Propos recueillis par Rim Keddabi · Photos : DR
Comment êtes-vous entrée dans l’univers de la gastronomie?
L’année de mon bac, des amis de la famille ont commencé à discuter des métiers d’avenir au Maroc. Pour eux, le secteur le plus porteur était celui de l’hôtellerie-restauration. Je me suis alors renseignée sur les différentes formations à l’étranger et j’ai opté pour l’Institut Paul Bocuse (France). C’est là que j’ai atterri dans les arts culinaires et ce fut une très belle découverte.
Quelle a été la réception de votre famille quant à ce choix?
Dans le cercle familial, personne n’avait jamais travaillé dans ce milieu. A l’époque, d’ailleurs, ces métiers étaient encore très peu valorisés. Mes parents m’ont toujours soutenue, mais du côté de mes grands-parents, c’était autre chose : «pourquoi est-ce que tu vas faire de la cuisine à l’étranger?» me demandaient-ils avec beaucoup d’incompréhension.
Comment avez-vous vécu le fait d’être une femme dans un univers très masculin?
Je n’ai jamais vraiment ressenti cela ainsi. S’il est vrai que ce sont les hommes qui ont professionnalisé le métier, il y a toujours eu des femmes dans les cuisines. Dans ma formation, nous étions très nombreuses et nous venions des quatre coins du monde. Au fur et à mesure, j’ai appris à m’imposer, même parmi des brigades entièrement masculines. Peut-être est-ce lié à mon caractère, mais je n’ai jamais souffert de sexisme, car je me suis toujours sentie à l’aise, dans mon élément.

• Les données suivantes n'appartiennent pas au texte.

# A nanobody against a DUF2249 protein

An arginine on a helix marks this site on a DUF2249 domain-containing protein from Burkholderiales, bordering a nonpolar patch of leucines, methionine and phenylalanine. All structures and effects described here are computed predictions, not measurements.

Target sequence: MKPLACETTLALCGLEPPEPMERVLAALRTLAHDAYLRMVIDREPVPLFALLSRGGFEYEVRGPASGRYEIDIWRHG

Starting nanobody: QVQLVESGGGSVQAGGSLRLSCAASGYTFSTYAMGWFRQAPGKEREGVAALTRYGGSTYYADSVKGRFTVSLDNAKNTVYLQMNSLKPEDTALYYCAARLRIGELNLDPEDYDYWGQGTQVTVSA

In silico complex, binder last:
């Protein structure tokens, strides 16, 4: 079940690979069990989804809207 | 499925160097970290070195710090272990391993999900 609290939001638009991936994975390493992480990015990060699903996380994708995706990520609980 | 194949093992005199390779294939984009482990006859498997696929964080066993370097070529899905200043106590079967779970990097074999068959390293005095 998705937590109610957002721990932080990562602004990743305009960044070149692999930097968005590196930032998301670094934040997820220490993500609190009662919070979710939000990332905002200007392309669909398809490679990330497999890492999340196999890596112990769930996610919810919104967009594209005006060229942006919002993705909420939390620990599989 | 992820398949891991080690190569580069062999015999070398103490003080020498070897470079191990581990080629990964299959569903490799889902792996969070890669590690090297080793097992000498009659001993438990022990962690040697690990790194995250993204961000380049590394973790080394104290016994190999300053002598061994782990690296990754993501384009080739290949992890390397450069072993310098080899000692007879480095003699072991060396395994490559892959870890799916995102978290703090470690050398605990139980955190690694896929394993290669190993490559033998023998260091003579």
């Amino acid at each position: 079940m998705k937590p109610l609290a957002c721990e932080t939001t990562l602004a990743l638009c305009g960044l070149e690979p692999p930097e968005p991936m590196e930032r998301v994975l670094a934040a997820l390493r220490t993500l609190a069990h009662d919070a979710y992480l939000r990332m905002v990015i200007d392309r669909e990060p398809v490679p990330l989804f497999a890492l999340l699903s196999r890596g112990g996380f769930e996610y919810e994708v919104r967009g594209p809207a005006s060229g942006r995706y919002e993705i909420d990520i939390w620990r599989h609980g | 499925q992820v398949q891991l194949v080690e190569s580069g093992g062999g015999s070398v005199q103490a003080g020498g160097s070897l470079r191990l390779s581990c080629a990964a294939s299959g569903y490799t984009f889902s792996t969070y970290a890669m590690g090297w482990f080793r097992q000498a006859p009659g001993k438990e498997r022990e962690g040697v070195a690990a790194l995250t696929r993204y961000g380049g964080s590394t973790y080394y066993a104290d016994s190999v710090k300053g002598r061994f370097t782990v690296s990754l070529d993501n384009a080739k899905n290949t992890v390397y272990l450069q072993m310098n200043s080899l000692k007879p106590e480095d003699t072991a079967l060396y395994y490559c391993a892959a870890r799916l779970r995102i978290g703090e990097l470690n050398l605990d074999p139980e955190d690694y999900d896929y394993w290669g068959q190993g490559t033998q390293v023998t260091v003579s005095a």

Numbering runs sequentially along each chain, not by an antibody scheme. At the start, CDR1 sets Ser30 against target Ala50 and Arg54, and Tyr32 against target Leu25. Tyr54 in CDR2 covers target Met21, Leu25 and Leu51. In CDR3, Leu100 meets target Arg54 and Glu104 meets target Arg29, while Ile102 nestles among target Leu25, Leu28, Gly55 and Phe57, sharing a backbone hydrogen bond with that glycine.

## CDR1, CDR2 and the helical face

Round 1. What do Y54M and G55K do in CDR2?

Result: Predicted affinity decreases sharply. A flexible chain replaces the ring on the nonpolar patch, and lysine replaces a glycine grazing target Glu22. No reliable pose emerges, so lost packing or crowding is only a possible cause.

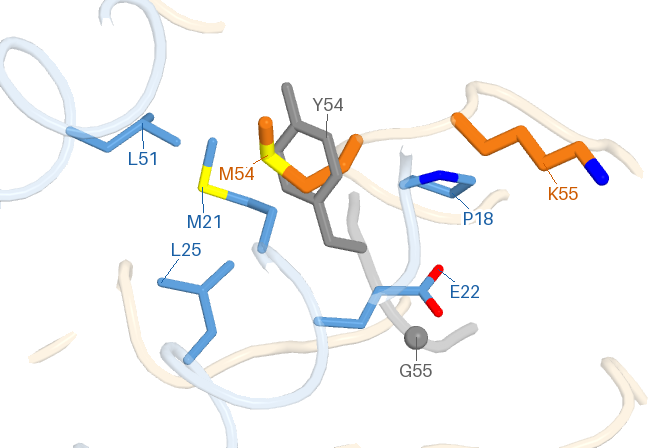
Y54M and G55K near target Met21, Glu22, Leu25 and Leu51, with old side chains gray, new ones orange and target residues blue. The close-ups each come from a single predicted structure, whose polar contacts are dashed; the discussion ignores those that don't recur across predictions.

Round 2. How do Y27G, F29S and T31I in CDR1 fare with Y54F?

Vous avez tenu votre restaurant au Maroc – La Maison du Gourmet – de 2003 à 2011. Cela ne vous manque pas d’avoir votre propre établissement?
Non pas du tout, sans doute parce que j’ai eu mon restaurant très jeune, mais aussi parce qu’aujourd’hui l’aspect stratégique et managérial de ce secteur m’intéressent davantage. Je suis plus une chef d’entreprise qu’une chef tout court. J’aime toucher à tous les métiers, et par dessus tout, transmettre. Il y a un gros déficit sur la formation au Maroc, donc j’interviens en entreprise pour former les équipes. J’instaure un suivi de régularité et de qualité. Dans la gastronomie, on ne travaille pas à l’œil, il faut être précis, au millimètre près.
Vous avez aussi créé, avec vos associés, la marque d’épicerie fine Dima Terroir. A travers elle, vous valorisez le travail des coopératives de femmes marocaines.
J’ai toujours été proche de la terre : je m’intéresse aux produits avant de m’intéresser à la recette. J’ai voulu développer ces produits du terroir conçus dans les coopératives, en leur donnant une valeur ajoutée. J’ai donc formé les femmes en leur montrant comment améliorer leurs process, où gagner du temps. Avant les femmes n’avaient pas le droit de sortir, et maintenant elles ont un emploi et un salaire, c’est très valorisant pour elles.